**Supplied data**.
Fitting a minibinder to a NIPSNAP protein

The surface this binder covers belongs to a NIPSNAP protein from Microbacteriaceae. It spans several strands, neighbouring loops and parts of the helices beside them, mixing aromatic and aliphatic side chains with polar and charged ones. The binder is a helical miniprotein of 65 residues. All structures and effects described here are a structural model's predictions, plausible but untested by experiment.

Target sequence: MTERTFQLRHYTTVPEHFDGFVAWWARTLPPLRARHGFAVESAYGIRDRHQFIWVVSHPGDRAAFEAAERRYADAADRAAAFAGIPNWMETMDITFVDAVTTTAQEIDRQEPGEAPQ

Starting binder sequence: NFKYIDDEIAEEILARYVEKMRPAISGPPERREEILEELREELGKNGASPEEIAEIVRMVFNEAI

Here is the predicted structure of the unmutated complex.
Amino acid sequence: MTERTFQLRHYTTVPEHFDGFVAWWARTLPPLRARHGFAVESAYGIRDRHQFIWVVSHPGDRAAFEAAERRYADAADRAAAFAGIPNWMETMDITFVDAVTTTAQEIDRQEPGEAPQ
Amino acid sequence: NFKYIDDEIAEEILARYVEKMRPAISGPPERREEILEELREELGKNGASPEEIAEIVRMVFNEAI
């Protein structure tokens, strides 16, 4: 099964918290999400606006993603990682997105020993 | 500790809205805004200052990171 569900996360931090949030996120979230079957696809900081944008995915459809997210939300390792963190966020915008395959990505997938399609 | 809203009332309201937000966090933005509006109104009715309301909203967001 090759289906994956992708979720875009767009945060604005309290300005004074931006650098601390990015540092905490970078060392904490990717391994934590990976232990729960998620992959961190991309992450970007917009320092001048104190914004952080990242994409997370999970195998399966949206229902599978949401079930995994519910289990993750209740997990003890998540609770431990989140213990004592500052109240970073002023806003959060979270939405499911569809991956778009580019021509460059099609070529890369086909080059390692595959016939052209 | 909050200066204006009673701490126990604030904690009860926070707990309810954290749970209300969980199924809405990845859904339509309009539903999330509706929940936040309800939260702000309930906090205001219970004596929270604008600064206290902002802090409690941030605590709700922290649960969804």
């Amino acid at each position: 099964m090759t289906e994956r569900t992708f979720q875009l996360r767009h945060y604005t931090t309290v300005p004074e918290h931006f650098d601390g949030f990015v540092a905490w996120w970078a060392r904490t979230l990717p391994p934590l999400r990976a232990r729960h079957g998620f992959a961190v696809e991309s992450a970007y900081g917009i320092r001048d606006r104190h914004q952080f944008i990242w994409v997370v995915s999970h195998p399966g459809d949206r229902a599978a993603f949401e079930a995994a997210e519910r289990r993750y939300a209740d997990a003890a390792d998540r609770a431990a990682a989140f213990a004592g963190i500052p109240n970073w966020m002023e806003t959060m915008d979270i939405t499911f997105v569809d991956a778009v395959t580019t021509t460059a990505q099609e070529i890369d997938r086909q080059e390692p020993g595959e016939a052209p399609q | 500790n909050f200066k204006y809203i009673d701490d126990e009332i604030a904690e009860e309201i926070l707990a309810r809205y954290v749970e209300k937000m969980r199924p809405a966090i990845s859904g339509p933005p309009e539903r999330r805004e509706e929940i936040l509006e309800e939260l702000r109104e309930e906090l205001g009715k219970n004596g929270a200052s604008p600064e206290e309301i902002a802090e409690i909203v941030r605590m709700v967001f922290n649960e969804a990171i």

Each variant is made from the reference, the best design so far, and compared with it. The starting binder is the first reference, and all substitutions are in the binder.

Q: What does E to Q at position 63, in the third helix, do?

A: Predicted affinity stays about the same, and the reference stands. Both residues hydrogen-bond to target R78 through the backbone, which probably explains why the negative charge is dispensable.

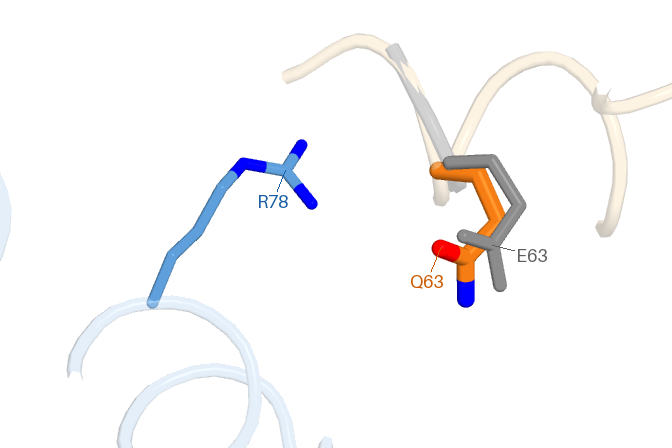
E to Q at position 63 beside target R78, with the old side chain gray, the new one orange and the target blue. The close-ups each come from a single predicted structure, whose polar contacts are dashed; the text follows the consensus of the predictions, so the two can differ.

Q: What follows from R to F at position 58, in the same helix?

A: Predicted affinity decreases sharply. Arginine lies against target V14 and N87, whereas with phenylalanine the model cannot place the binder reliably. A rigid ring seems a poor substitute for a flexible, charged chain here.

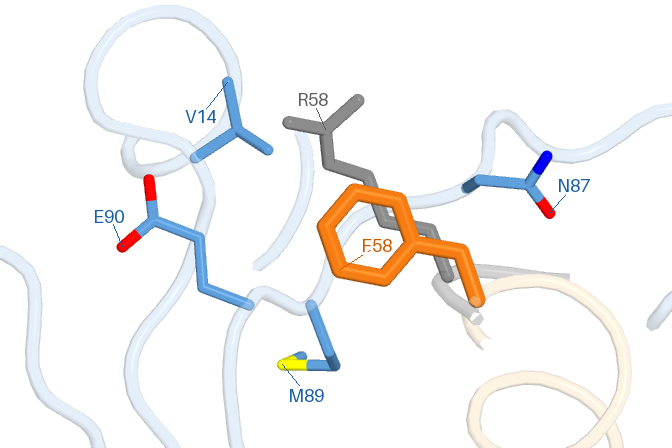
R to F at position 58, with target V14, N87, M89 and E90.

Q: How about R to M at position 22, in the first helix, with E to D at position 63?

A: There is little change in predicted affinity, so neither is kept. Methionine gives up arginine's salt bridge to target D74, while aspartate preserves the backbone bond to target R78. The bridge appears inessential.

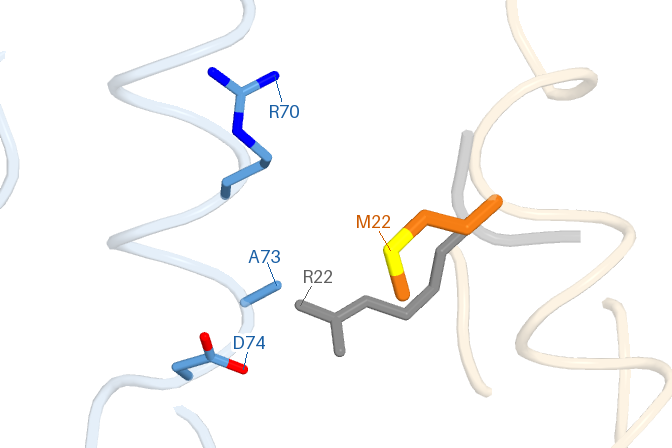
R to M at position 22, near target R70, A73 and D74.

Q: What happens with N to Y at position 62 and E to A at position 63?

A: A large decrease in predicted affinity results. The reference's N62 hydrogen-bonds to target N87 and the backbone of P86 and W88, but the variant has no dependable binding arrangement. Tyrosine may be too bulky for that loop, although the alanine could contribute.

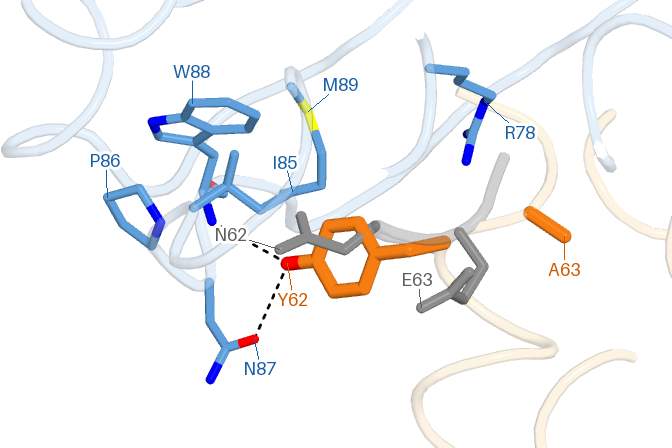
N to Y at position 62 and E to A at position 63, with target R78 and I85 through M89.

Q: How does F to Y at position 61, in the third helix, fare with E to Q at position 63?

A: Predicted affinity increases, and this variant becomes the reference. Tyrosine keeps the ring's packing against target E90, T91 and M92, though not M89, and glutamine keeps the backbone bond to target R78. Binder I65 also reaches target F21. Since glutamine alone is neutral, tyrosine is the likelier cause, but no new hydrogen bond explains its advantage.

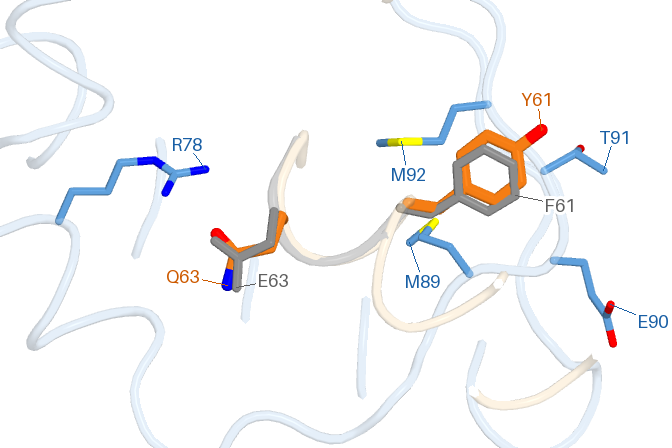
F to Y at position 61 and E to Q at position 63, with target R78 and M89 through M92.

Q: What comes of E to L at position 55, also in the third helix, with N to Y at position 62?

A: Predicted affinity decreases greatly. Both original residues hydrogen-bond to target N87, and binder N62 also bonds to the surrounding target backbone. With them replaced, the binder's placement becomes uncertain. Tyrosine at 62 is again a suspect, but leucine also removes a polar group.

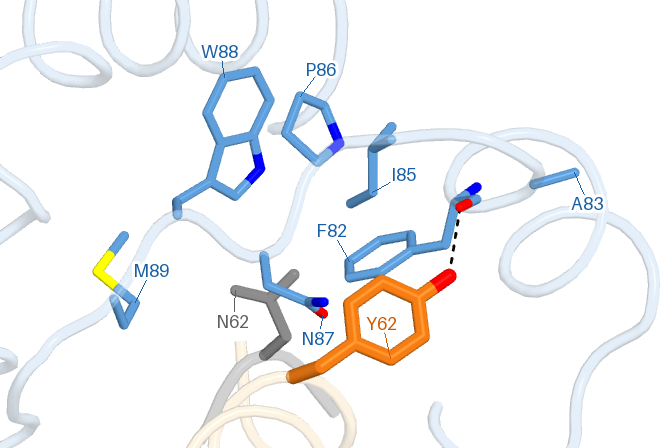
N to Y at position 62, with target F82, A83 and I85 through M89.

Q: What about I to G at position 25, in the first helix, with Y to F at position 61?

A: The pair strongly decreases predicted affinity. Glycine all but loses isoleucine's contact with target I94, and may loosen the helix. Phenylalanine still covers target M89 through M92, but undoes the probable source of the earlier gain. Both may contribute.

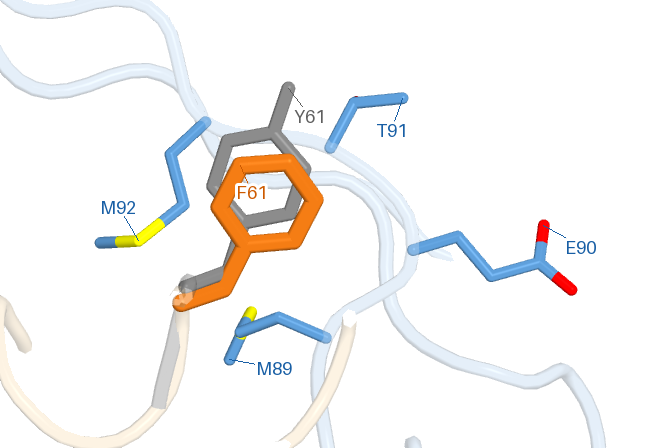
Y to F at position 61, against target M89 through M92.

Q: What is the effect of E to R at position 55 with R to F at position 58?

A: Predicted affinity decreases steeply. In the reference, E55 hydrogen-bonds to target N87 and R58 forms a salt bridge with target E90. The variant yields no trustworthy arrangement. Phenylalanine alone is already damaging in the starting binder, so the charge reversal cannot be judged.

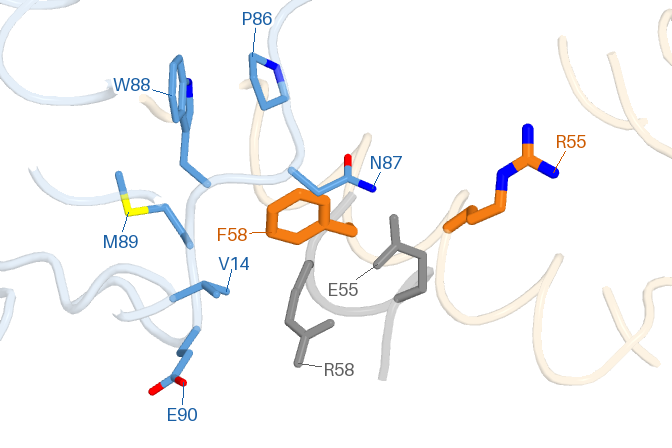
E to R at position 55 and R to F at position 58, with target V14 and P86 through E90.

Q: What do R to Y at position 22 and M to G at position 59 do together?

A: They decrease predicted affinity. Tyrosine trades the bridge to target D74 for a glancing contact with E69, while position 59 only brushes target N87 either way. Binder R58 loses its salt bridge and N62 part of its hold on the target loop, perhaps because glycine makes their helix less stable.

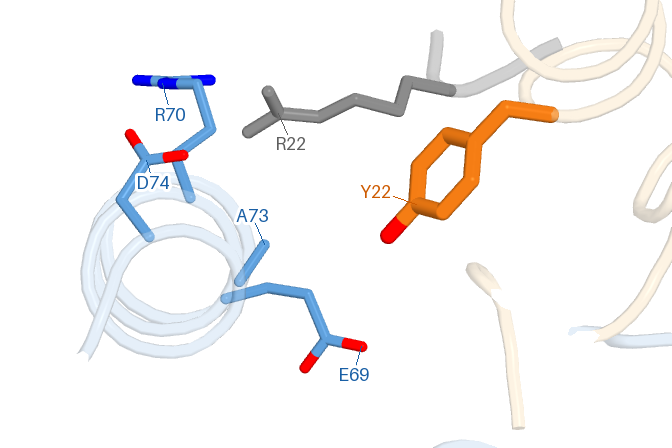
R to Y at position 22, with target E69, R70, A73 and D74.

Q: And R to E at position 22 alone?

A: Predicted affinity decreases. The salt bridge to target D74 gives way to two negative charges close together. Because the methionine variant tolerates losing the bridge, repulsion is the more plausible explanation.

**Exercise objective**.
Pull every line with the string "negative" from the data above.

**Task output**.
A: Predicted affinity stays about the same, and the reference stands. Both residues hydrogen-bond to target R78 through the backbone, which probably explains why the negative charge is dispensable.
A: Predicted affinity decreases. The salt bridge to target D74 gives way to two negative charges close together. Because the methionine variant tolerates losing the bridge, repulsion is the more plausible explanation.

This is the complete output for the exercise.